Noncontact Frequency Mapping of Atrial Fibrillation
Noncontact Frequency Mapping of Atrial Fibrillation
Frequency mapping of atrial fibrillation (AF) has gained widespread interest since Nademanee and colleagues reported the ablation of sites harboring high frequency electrograms as an alternative to pulmonary vein isolation for treating AF. However, frequency analysis of fibrillatory signals has been investigated for some time. Ropella and colleagues first performed Fourier analysis of right atrial fibrillatory signals and found that there was typically a peak in the 4-9 Hz band, suggesting an underlying organization to AF. Botteron and Smith derived a space constant that described the cross-correlation of fibrillatory signals over distance, and used this metric to measure the effect of antiarrhythmic drugs on AF organization. Monsour and colleagues performed Fourier analysis of biatrial fibrillatory signal in a sheep model of AF. They found that the fastest frequencies recorded during AF occurred in the posterior left atrium and that a left-to-right atrial frequency gradient existed during AF. This important contribution suggested that the posterior left atrium/pulmonary vein (PV) region played a role in maintaining AF, a finding that contradicted the prevailing multiple wavelet hypothesis. We later confirmed that this left-to-right atrial dominant frequency (DF) gradient exists during human paroxysmal AF, but was attenuated during longer-lasting persistent AF. This suggested that while the PV/posterior left atrial region was important for maintaining paroxysmal AF, other regions outside the posterior left atrium may play a role in maintaining persistent AF.

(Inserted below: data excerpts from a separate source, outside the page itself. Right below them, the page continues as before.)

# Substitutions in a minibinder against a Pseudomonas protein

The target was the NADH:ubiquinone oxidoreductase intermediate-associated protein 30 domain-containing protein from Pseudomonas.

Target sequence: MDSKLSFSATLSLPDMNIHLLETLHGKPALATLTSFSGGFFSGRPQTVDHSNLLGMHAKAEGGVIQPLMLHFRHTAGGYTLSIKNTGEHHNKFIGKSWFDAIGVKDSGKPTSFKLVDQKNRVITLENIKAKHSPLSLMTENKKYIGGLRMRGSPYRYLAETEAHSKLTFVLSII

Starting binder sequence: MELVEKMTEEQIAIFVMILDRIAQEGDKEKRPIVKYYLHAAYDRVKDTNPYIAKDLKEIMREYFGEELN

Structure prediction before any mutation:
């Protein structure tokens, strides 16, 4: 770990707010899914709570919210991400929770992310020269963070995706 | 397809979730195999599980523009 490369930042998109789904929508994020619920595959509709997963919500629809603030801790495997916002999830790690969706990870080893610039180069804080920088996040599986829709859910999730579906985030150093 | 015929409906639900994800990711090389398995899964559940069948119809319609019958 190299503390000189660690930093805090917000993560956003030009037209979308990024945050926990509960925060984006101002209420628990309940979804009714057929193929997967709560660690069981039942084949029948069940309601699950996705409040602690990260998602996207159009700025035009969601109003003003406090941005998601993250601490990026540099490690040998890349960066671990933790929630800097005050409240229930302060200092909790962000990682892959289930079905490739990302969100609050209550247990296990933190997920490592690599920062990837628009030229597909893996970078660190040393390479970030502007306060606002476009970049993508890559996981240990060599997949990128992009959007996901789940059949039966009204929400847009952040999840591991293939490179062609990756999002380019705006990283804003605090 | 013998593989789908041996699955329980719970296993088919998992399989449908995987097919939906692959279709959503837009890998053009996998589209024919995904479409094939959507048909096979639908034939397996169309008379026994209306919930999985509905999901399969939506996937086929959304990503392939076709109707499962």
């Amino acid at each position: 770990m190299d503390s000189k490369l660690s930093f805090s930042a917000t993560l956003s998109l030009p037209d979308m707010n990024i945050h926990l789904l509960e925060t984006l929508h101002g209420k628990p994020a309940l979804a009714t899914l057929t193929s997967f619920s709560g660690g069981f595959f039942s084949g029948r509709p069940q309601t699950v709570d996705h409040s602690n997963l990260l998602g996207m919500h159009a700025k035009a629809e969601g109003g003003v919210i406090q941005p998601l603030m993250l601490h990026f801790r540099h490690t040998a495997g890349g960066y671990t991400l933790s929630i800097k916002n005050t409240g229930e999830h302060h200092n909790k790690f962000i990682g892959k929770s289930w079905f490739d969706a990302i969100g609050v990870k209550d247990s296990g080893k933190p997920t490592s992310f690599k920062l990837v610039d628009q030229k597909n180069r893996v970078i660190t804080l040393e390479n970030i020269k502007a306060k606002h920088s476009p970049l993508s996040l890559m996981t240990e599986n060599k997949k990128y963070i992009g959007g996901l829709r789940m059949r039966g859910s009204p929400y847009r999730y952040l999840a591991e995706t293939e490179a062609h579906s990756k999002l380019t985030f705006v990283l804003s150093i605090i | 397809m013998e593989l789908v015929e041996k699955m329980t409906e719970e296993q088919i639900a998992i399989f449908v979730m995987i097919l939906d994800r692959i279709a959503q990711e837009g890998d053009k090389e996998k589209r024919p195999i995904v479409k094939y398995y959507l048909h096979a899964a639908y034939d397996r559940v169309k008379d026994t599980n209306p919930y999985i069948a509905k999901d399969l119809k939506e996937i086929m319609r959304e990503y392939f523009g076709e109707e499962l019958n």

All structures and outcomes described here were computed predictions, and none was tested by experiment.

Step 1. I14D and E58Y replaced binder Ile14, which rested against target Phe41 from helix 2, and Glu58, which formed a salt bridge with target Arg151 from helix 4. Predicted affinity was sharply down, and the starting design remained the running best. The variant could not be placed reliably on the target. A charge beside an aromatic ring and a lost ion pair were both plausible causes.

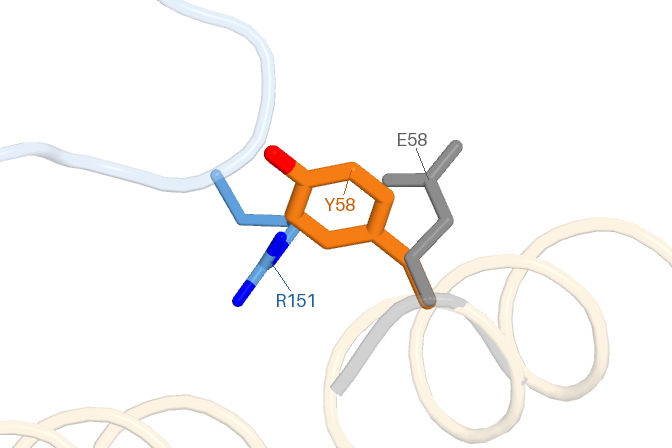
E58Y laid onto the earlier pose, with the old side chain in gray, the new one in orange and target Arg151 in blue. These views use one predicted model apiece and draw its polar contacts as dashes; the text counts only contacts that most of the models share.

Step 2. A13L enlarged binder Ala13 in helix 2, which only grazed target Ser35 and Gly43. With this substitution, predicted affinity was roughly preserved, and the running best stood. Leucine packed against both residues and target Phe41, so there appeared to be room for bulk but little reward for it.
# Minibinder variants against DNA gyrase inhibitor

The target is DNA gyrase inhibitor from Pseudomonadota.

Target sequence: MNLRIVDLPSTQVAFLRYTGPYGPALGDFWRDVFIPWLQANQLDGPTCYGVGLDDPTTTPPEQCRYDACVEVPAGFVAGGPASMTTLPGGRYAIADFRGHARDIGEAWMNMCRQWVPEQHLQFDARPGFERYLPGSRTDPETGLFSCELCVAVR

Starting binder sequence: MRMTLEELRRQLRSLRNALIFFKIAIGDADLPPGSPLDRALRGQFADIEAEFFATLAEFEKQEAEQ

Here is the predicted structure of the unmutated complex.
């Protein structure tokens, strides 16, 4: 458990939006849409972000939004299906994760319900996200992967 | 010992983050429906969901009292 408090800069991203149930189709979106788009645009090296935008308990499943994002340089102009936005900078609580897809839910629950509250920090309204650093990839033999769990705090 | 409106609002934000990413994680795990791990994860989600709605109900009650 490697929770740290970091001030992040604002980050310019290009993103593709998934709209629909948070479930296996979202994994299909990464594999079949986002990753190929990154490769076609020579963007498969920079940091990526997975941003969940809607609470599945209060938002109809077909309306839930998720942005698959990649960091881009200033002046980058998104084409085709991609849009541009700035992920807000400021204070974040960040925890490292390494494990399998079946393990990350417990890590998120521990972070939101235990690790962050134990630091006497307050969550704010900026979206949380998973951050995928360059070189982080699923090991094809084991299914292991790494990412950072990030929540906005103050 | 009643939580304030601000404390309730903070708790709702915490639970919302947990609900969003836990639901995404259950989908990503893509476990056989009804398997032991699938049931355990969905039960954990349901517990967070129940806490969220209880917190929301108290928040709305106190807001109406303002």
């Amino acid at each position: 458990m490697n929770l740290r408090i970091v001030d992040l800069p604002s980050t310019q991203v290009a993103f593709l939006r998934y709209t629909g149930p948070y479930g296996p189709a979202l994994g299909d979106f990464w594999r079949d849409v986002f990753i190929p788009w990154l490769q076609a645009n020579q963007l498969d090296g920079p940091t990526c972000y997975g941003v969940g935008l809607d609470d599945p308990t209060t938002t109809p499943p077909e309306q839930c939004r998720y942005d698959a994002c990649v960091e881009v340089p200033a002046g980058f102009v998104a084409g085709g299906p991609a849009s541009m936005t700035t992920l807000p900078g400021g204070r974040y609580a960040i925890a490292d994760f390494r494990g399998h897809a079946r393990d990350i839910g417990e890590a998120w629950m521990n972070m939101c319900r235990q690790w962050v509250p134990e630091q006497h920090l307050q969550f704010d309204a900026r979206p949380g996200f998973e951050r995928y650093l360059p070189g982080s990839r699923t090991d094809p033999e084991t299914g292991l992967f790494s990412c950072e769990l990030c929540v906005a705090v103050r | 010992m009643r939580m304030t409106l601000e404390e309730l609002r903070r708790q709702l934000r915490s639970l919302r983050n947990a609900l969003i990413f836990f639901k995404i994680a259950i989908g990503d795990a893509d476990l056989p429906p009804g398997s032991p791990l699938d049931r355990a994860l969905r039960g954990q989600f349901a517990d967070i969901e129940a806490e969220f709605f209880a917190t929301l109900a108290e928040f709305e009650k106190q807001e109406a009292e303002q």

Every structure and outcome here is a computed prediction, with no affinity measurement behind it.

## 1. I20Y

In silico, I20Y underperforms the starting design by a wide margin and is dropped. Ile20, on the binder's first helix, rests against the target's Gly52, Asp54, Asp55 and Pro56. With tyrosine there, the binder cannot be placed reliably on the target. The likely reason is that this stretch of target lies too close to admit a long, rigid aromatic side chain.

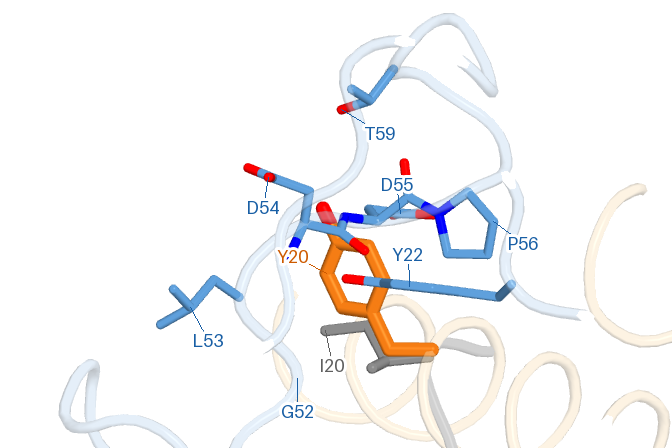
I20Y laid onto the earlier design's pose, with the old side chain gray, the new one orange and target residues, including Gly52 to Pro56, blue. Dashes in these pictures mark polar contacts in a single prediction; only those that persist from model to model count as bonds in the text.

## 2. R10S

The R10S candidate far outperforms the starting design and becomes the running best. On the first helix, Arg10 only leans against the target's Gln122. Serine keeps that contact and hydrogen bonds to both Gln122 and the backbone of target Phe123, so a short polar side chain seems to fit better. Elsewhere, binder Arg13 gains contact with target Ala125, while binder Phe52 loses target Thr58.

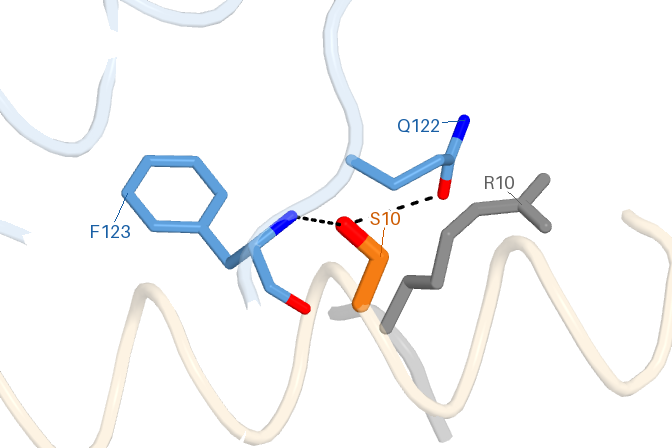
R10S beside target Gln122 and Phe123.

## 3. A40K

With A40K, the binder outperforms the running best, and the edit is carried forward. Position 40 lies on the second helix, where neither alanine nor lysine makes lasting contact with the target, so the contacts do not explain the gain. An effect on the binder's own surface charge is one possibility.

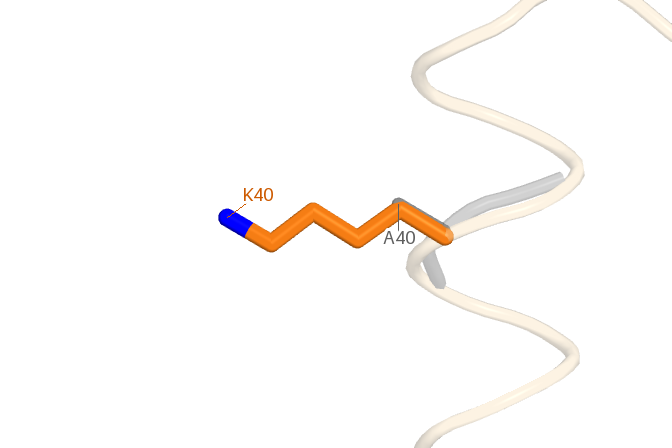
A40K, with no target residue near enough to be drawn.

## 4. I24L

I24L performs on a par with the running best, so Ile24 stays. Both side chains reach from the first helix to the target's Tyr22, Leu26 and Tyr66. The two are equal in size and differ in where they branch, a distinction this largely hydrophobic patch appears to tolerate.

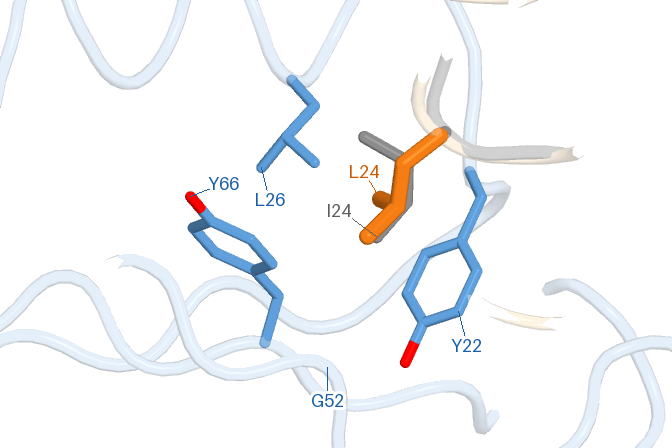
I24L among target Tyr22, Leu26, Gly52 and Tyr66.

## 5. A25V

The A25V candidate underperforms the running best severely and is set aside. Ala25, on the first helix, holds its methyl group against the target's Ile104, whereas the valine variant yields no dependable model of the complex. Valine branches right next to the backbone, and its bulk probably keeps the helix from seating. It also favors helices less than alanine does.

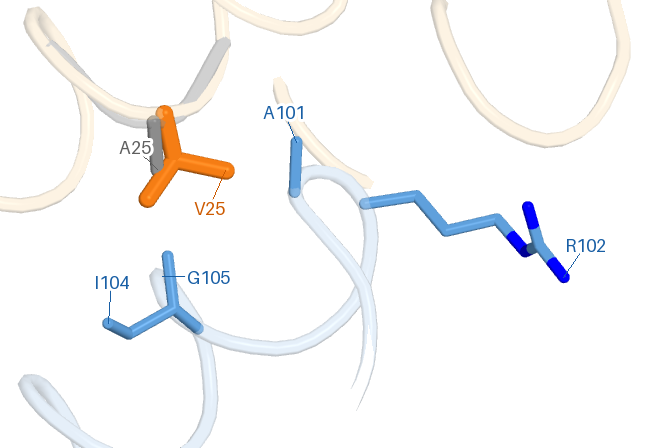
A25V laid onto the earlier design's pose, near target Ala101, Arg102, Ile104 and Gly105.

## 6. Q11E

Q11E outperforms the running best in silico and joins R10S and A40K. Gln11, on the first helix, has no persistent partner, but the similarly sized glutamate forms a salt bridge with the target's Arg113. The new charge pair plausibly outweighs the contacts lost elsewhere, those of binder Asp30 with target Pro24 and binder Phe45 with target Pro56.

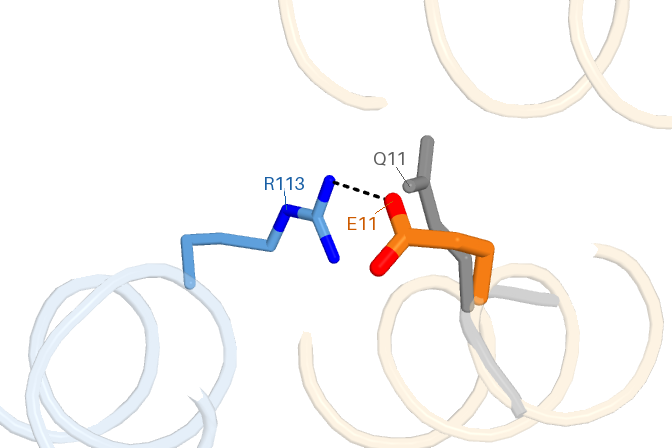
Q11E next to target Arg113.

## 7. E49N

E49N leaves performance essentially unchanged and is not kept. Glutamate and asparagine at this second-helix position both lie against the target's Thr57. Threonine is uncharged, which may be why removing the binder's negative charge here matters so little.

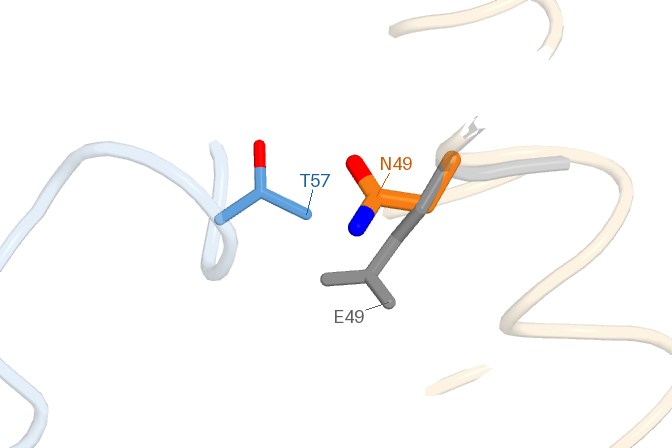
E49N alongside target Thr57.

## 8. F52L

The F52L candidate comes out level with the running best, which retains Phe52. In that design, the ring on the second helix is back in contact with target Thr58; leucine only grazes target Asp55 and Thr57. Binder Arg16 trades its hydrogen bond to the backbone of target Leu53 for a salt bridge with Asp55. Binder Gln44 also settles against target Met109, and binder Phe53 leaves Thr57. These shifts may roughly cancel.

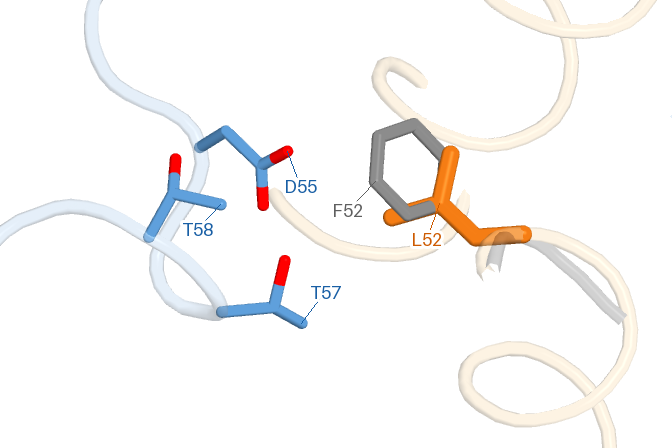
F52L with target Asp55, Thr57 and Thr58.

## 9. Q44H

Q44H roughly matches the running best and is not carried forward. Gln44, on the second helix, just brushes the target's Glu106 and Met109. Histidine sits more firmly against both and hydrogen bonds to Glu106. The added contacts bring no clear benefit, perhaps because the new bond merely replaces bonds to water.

The question is how to best identify these AF drivers that lie outside of the posterior left atrium. Nademanee visually identified and targeted sites containing low amplitude and high frequency (<120 ms) electrograms, so-called complex fractionated atrial electrograms (CFAEs). However, this required extensive ablation at multiple sites throughout the right and left atria and the targeted sites were subjectively chosen. Unfortunately, we still do not have a good understanding of what CFAEs represent. It is unlikely they all represent "drivers" of AF. Many may simply be recordings of overlapping wavefronts in areas of complex anisotropic myocardium such as the atrial septum, left atrial appendage/left pulmonary vein ridge, or the junction of the pulmonary veins and posterior left atrium. Others may represent transient collision of multiple wavefronts. Empiric ablation of all these sites may not be the most efficient strategy for treating AF. We do not know how stationary these CFAE sites are over time or whether transient CFAE sites represent a different mechanism than persistent CFAE sites.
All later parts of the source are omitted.